Dessa forma, houve aumento exponencial na quantidade de APIs utilizadas pelas corporações que desejavam melhorar sua rentabilidade. Essa é a ideia por trás da API economy: a capacidade que as interfaces de programação têm de influenciar na lucratividade do negócio. É algo que não pode mais ser ignorado pelos empresários. Afinal, o número de softwares e sistemas utilizados no dia a dia corporativo também cresce rapidamente – estimativas indicam que uma organização chega a ter mais de 200 soluções! Sem algo que as conecte, elas resolverão apenas parte do problema e não será possível ter uma visão completa dos processos.

Hoje é preciso reconhecer que não há negócio que prospere sem a digitalização de seus procedimentos – e não há transformação digital que vá para frente se não estiver alicerçada em APIs. Apontados como “novo petróleo” para o sistema econômico, os dados por si só não acrescentam muito ao dia a dia da empresa. É preciso saber o que fazer com eles e, principalmente, identificar como essas informações podem acrescentar valor ao desenvolvimento de produtos e serviços. Em suma: com interfaces capazes de coletar, armazenar e distribuir os dados entre todos os sistemas, é possível encontrar falhas a serem corrigidas, criar medidas para atrair novos clientes e inovar com soluções diferenciadas.

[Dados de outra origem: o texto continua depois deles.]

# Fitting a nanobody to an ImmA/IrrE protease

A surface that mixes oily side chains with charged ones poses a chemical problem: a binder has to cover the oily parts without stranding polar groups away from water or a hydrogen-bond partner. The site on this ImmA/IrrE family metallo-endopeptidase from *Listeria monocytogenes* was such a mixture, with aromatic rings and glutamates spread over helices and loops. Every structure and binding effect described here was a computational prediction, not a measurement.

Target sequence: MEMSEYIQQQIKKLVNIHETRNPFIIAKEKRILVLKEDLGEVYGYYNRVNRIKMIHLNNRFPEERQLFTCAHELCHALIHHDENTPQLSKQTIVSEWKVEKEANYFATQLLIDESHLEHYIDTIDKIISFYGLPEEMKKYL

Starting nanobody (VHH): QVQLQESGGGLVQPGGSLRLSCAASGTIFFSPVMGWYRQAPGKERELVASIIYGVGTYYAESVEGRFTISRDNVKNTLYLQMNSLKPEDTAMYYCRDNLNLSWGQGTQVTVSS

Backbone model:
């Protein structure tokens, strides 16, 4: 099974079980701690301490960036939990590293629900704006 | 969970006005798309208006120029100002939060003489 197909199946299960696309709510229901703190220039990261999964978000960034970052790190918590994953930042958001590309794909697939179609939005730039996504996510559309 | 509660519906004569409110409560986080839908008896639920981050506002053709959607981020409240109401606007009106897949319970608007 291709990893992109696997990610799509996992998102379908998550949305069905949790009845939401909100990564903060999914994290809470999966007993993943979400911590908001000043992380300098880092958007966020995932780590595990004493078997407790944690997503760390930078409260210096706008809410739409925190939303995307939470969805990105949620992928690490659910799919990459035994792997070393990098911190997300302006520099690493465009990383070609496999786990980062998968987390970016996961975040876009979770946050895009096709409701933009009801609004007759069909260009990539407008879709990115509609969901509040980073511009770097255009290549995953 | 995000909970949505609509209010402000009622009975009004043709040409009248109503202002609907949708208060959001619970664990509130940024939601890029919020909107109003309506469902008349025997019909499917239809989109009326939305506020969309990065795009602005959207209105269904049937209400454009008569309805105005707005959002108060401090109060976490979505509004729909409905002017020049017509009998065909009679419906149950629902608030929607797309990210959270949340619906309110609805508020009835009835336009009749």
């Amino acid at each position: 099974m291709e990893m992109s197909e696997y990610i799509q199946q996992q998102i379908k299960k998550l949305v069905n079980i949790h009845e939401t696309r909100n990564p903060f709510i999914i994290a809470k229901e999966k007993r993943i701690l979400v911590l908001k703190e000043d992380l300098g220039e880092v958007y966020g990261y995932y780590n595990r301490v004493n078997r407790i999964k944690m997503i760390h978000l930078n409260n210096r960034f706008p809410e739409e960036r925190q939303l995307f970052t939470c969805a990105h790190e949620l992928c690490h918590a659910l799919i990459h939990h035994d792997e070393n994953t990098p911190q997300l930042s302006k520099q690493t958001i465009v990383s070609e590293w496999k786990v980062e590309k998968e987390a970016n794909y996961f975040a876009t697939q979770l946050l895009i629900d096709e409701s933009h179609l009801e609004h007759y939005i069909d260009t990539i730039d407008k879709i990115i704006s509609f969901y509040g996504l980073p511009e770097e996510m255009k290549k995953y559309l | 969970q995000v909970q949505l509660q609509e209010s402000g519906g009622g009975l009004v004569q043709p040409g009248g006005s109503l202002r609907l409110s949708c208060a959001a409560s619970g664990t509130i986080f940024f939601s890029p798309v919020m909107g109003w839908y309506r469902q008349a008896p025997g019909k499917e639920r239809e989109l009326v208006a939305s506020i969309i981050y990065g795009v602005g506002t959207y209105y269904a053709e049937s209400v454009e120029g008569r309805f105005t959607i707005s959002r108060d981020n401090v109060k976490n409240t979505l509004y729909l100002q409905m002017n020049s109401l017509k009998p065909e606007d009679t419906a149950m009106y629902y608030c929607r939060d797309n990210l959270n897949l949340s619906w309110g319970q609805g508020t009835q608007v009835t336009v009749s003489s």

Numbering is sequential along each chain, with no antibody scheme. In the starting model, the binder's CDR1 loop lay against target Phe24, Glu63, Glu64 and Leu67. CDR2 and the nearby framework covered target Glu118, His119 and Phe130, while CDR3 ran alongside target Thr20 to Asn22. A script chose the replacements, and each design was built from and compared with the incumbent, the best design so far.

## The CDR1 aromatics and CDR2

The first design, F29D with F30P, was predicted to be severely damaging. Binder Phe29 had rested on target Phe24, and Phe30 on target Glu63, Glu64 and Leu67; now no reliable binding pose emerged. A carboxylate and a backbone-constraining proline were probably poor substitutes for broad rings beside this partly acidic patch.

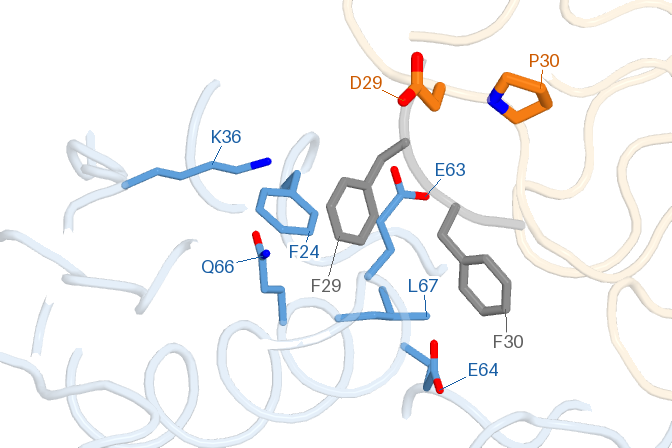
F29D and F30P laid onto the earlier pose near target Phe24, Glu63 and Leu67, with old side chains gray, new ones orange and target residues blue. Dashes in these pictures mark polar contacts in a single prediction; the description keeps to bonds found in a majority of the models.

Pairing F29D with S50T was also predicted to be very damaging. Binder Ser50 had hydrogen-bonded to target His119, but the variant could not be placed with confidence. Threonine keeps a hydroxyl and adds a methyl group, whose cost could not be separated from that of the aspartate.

Evidentemente essa percepção não vem do dia para noite. A falta de cultura organizacional orientada à digitalização e a própria inércia da organização em adotar boas práticas de gestão e de produtividade ainda são barreiras a serem ultrapassadas pelas empresas na API economy, como mostra relatório da consultoria Deloitte. No Brasil, a transformação digital ainda engatinha em muitas companhias (por mais que a pandemia de covid-19 tenha acelerado a adoção às pressas).

Não é exagero dizer que as APIs são a fundação da nova economia, centrada cada vez mais no uso da tecnologia para ofertar serviços e produtos cada vez mais inovadores e disruptivos. Sem elas, nada de inovador que aconteceu no mundo da tecnologia nas últimas décadas existiria – e nenhuma novidade irá surgir que não tenha em sua estrutura as interfaces de programação de aplicações. Da mesma forma que houve mudança em nosso hábito de solicitar um táxi, os modelos de negócios das empresas também serão remodelados. Na API economy, a transformação é uma necessidade estratégica constante.